Stupid:
So I've been wanting an XBOX and I went ahead and jumped at an opportunity. What I didn't do right was go about it in a way that was smart. Note to all married or soon to be married people, communicate! I made the purchase without proper communication. It's how us men usually do things. Shoot first, ask questions later. Well...idea...not so good. It's important to make decisions together so to avoid the backpeddling of explaining your actions instead of coming to a decision together. That's all they really want. To know you show enough courtesy to talk about it first.
Young:
Wanting an XBOX doens't make me young. Playing it doesn't make me young. We grew up in the gaming age and it's what we've done since Ataris. What still makes me young minded is the thought that I can continue habits and behaviors that should evolve and change as I grow up. I turn 30 in about 60 days. Aproaches to everyday desires, habits, and needs should be modified to be a catalyst for true growth.

Impulsive:
There is a side of me that needs instant gratification. Yeah, insert gross joke here right? Well, seriously, that side of me needs to do better at doing a triage on the things that deserve priority in my life. My wife. My family. My career. My friends. My health. And on down the line to entertainment. Impulsivity subtracts the triage process and one should be more reserved in actions that demand more thought.
Naive:
Do I really think I can do whatever I want or do things how I used to before I was married? I don't think so. At least I thought I wasn't doing that. I think I've changed a lot. I've made some sacrifices all over the place. But there is a part of me that feels like mid-life crisis is setting in and I have to do something to counter it? I dunno if that is going to fly or if I am just making excuses for being naive to the notion that I can still be the same guy I was 2, 4, 6, even ten years ago. I know that the life I can lead will be better if I stop being naive to living now as I once lived before.

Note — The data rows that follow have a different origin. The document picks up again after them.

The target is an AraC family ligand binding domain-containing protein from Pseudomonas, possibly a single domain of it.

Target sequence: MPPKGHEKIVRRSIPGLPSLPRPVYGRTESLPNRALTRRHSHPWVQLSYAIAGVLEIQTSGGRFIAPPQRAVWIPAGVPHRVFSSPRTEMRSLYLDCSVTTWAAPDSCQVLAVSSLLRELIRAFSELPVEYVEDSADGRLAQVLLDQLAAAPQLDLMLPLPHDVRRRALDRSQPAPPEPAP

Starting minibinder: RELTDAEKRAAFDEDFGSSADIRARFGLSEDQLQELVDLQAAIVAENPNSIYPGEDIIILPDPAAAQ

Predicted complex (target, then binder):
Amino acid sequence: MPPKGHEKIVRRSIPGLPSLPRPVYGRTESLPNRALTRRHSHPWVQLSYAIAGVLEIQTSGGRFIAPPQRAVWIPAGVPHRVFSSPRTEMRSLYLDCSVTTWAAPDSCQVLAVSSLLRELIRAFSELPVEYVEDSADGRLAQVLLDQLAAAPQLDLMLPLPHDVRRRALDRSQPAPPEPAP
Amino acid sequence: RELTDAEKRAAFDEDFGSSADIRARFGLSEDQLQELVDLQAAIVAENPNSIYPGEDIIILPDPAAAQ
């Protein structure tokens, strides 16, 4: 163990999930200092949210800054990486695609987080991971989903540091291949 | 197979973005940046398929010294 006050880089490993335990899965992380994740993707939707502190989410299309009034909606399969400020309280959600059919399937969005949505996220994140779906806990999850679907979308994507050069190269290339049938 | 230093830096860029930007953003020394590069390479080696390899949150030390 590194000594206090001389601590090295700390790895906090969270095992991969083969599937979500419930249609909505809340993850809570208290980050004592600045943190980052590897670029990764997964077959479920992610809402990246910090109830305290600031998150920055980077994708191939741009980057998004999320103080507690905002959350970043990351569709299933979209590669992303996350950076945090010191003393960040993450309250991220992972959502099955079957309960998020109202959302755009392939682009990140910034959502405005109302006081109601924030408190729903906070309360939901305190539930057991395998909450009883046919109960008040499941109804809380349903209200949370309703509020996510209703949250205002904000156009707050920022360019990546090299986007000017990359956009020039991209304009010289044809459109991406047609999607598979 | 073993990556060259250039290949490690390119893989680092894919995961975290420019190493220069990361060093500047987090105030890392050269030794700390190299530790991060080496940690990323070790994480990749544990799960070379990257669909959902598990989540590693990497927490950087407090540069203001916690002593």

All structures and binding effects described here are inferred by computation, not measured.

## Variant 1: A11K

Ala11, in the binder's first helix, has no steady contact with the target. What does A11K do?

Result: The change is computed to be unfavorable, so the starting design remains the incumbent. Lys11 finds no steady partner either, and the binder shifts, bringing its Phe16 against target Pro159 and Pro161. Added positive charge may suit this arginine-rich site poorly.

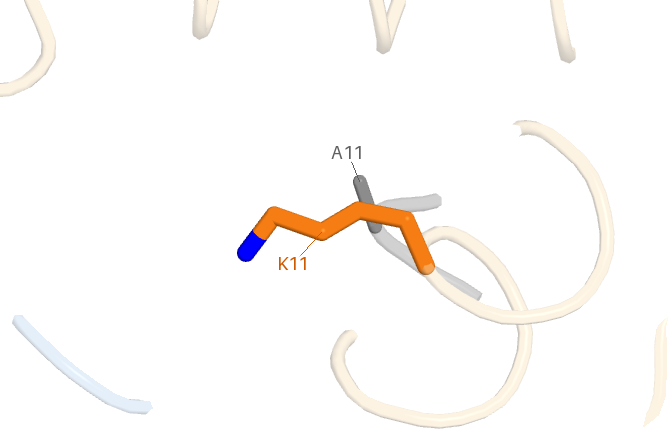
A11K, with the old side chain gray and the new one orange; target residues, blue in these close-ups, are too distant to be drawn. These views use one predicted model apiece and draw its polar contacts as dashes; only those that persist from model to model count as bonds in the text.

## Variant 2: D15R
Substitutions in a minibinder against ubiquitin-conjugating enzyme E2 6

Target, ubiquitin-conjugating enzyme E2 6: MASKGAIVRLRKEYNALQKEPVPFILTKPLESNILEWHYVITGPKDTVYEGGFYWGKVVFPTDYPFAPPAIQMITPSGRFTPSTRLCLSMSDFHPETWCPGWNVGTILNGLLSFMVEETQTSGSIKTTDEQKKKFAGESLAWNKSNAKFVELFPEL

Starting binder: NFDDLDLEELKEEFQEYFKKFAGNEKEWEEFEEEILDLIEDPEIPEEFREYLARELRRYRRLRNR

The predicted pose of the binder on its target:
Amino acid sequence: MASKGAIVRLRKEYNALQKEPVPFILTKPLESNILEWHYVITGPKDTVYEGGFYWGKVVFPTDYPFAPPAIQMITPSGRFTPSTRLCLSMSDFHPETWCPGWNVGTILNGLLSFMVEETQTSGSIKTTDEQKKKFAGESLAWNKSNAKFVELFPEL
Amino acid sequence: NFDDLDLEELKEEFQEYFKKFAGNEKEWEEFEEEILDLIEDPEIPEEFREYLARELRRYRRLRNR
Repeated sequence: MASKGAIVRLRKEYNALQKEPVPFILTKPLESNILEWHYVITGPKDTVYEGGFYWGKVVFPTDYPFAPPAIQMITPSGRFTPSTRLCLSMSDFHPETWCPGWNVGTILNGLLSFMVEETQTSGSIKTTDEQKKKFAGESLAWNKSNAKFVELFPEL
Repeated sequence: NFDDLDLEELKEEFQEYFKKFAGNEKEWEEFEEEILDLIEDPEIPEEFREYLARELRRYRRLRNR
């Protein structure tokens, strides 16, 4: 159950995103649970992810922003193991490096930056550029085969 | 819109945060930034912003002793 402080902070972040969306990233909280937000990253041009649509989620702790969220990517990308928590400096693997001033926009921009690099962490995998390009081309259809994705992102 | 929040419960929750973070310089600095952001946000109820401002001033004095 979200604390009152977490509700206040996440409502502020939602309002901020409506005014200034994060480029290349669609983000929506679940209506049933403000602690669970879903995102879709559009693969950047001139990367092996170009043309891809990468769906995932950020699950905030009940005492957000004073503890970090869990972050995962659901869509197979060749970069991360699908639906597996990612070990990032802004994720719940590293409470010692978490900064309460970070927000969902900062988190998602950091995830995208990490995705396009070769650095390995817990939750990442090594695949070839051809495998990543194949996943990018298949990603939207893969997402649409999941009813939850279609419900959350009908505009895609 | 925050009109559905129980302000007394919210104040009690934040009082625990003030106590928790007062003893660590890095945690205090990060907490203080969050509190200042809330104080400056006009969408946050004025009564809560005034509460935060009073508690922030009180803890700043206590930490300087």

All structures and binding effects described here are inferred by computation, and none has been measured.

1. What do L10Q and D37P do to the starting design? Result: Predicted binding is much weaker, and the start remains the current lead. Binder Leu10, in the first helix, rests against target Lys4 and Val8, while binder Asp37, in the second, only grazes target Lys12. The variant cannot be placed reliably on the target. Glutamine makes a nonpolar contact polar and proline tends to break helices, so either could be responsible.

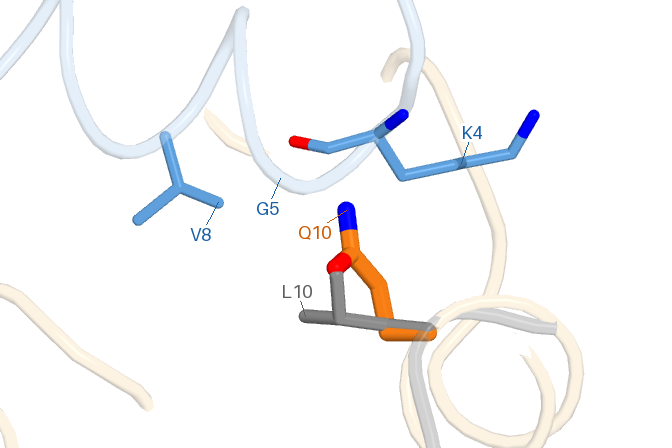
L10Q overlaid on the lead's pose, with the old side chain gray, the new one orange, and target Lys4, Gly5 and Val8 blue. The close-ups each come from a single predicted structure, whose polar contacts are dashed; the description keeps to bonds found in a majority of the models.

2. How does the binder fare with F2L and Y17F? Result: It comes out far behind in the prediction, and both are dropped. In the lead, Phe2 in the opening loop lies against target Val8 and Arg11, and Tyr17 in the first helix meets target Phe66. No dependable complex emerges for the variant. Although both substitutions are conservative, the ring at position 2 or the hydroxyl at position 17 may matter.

On that note, My wife and I have been together for 9 years today and been married for almost 5 months. I love being married to my best friend. I can't wait for many more years, months, days, and hours with the love of my life. Good times and bad, there's no one in the world I'd rather live this life with. Grow with. Happy Anniversary Macaboo.
1 comment:
happy anniversary! and the xbox was a great decision. just wait till you have to communicate to wifey that you need another $60+ game. once you get approval to purchase said game it'll be on sale but it will be too old that no one on live is gonna be playing it. haha jk. just make sure you give her the heads up a couple weeks before the game hits the store.